**AIM OF THE TASK:** Leaving every picture out, please return exactly the lines from the top of the material below through the line with "Engineer: And R52L?", both included.

**RECORDS SHOWN:**
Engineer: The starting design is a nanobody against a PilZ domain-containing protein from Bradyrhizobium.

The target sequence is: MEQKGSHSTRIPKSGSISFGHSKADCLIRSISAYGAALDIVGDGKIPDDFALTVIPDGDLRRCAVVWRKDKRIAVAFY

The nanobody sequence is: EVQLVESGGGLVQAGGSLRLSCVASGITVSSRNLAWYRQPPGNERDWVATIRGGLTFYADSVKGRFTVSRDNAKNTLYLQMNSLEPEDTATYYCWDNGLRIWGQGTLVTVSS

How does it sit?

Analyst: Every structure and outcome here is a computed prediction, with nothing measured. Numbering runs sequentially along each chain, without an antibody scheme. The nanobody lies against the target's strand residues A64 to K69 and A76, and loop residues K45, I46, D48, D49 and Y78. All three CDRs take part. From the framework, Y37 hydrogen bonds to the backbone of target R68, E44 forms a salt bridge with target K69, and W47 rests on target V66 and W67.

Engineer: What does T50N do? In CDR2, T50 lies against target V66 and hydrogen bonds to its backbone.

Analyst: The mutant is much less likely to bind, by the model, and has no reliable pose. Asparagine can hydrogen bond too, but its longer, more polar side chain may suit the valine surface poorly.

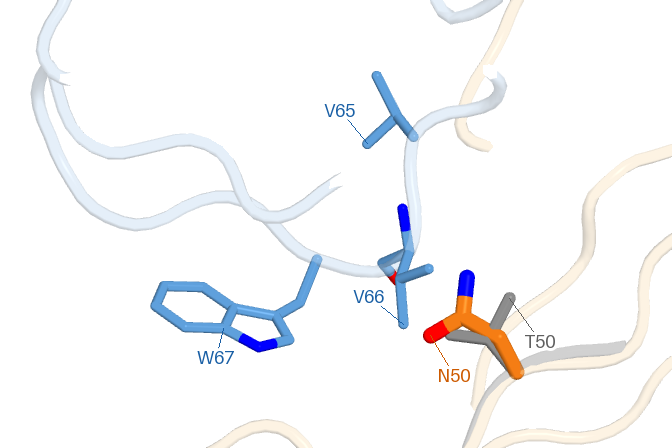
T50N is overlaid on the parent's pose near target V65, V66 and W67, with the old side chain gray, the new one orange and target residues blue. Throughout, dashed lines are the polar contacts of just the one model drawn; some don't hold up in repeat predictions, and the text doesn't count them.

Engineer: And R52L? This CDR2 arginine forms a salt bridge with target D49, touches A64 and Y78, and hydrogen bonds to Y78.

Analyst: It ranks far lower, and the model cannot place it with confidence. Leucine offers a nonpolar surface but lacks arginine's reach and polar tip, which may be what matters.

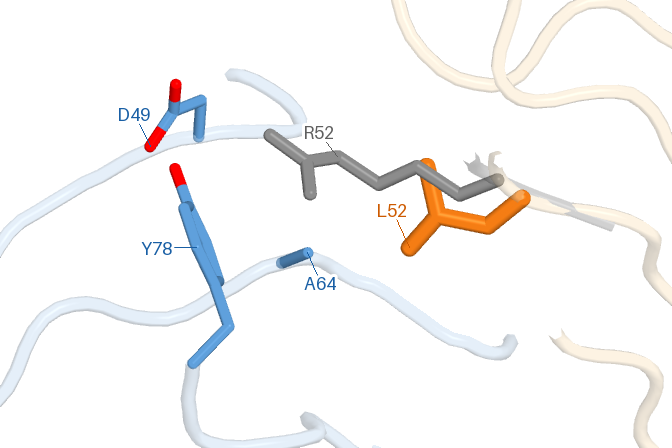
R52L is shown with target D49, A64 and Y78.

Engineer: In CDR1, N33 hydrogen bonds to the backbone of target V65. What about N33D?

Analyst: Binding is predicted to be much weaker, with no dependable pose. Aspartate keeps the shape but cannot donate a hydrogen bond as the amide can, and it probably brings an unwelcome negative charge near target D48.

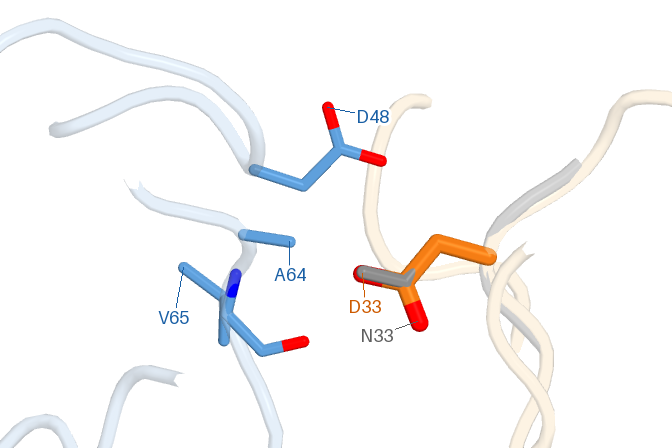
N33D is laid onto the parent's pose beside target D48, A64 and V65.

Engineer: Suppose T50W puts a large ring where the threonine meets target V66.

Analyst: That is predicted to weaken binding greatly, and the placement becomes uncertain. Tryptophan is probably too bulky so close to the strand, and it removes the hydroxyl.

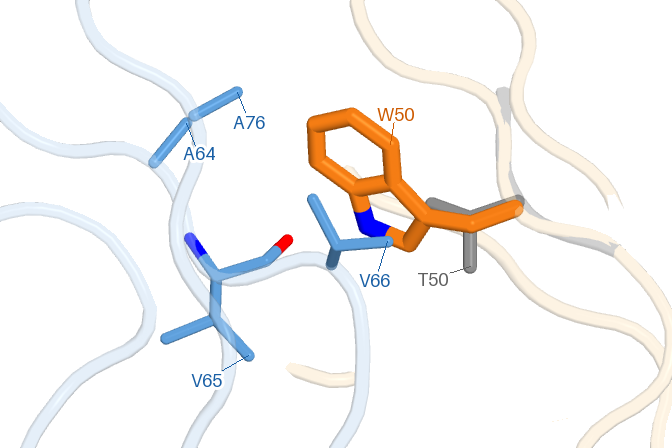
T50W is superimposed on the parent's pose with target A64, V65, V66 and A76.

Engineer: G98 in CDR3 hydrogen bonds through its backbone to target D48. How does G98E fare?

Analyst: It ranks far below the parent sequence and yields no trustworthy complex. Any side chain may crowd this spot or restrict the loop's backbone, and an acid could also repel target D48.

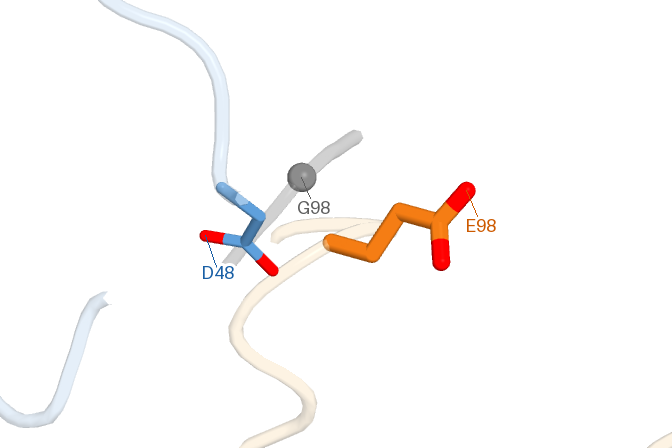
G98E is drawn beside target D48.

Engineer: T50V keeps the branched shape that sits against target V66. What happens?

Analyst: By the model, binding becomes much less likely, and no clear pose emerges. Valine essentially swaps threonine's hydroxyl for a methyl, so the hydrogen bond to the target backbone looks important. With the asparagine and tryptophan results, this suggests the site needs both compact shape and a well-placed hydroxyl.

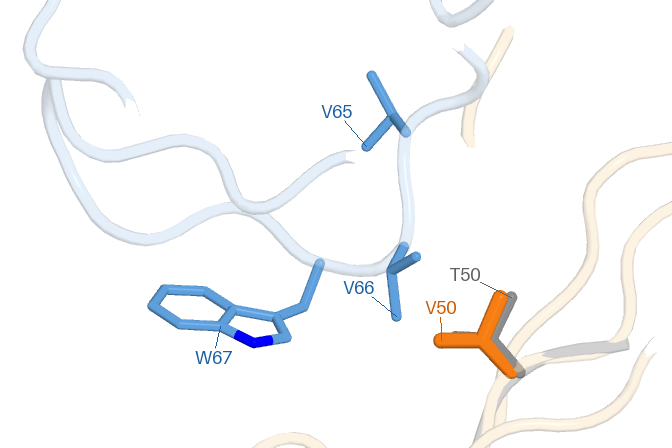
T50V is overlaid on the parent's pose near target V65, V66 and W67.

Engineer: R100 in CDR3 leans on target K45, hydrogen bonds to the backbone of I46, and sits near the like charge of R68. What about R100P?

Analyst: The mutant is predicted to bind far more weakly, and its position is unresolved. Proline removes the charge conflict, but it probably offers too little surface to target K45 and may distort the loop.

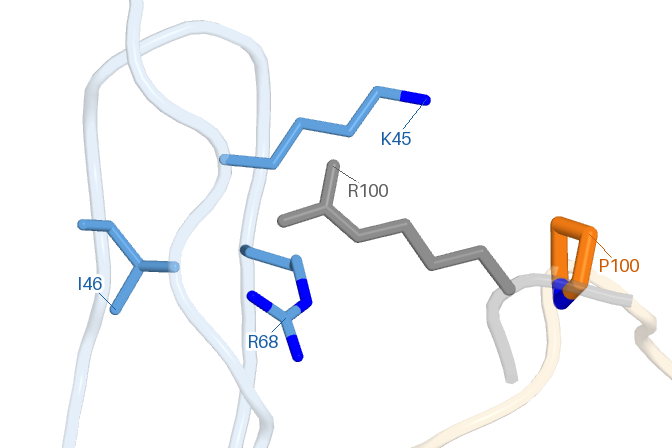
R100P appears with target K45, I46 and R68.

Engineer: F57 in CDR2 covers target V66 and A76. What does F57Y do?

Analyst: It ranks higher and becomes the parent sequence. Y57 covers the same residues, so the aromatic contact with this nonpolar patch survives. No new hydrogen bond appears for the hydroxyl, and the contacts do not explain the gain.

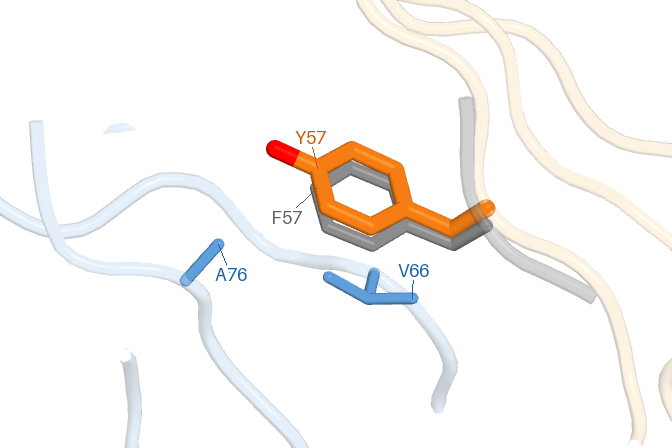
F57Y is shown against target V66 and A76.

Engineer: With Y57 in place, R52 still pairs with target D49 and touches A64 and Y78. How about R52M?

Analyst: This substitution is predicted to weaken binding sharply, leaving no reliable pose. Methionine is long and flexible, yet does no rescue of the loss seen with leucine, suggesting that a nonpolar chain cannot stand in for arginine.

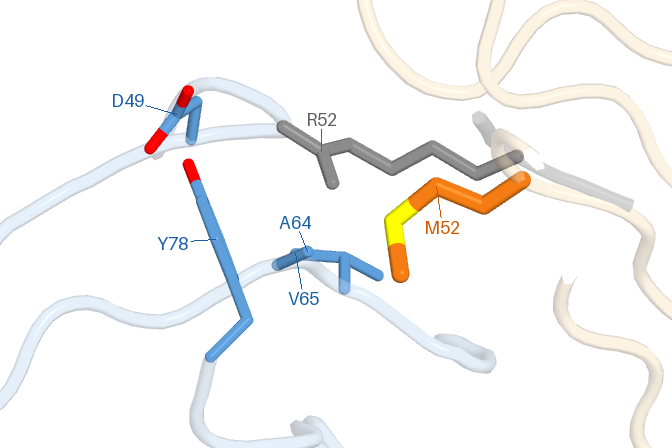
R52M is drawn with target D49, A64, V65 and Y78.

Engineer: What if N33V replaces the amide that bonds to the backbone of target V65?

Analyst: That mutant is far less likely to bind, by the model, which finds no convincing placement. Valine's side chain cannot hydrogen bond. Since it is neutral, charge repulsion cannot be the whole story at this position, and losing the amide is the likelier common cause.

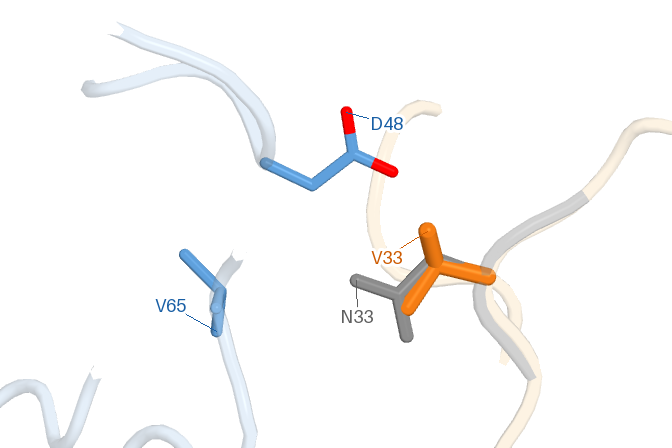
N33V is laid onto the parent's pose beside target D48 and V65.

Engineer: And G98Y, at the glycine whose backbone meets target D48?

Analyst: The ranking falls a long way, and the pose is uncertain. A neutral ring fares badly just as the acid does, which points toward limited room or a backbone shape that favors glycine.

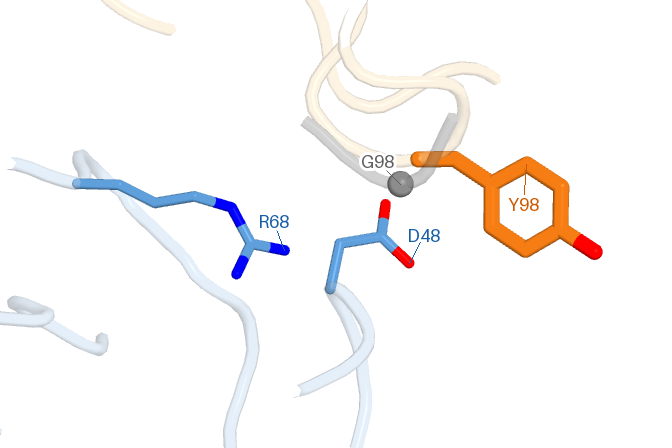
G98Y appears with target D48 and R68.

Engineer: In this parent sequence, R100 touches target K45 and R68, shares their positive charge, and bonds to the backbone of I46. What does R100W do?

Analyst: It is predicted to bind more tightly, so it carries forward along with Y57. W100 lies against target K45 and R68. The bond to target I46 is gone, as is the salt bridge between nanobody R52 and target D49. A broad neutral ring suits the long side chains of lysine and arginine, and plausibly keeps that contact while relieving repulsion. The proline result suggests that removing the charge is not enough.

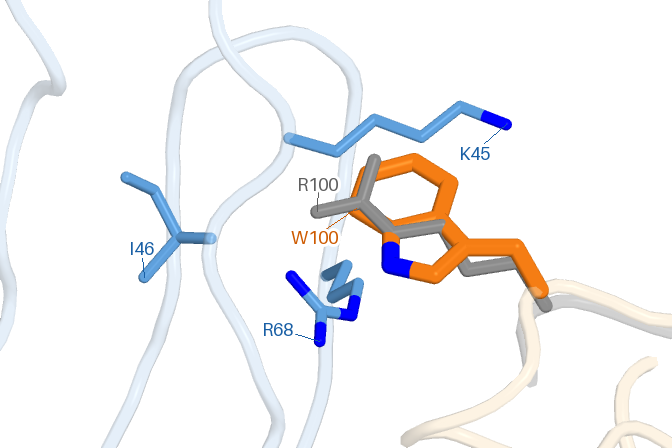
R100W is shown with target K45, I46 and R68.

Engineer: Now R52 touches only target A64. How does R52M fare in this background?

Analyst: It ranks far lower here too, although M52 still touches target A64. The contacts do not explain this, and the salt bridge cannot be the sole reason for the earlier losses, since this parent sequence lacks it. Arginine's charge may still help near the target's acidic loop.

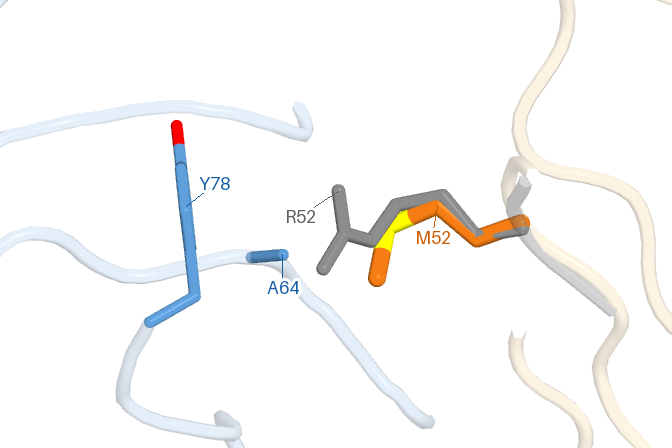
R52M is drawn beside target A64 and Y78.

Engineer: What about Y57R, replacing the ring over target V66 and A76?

**RESPONSE TO THIS EXERCISE:**
Engineer: The starting design is a nanobody against a PilZ domain-containing protein from Bradyrhizobium.

The target sequence is: MEQKGSHSTRIPKSGSISFGHSKADCLIRSISAYGAALDIVGDGKIPDDFALTVIPDGDLRRCAVVWRKDKRIAVAFY

The nanobody sequence is: EVQLVESGGGLVQAGGSLRLSCVASGITVSSRNLAWYRQPPGNERDWVATIRGGLTFYADSVKGRFTVSRDNAKNTLYLQMNSLEPEDTATYYCWDNGLRIWGQGTLVTVSS

How does it sit?

Analyst: Every structure and outcome here is a computed prediction, with nothing measured. Numbering runs sequentially along each chain, without an antibody scheme. The nanobody lies against the target's strand residues A64 to K69 and A76, and loop residues K45, I46, D48, D49 and Y78. All three CDRs take part. From the framework, Y37 hydrogen bonds to the backbone of target R68, E44 forms a salt bridge with target K69, and W47 rests on target V66 and W67.

Engineer: What does T50N do? In CDR2, T50 lies against target V66 and hydrogen bonds to its backbone.

Analyst: The mutant is much less likely to bind, by the model, and has no reliable pose. Asparagine can hydrogen bond too, but its longer, more polar side chain may suit the valine surface poorly.

T50N is overlaid on the parent's pose near target V65, V66 and W67, with the old side chain gray, the new one orange and target residues blue. Throughout, dashed lines are the polar contacts of just the one model drawn; some don't hold up in repeat predictions, and the text doesn't count them.

Engineer: And R52L? This CDR2 arginine forms a salt bridge with target D49, touches A64 and Y78, and hydrogen bonds to Y78.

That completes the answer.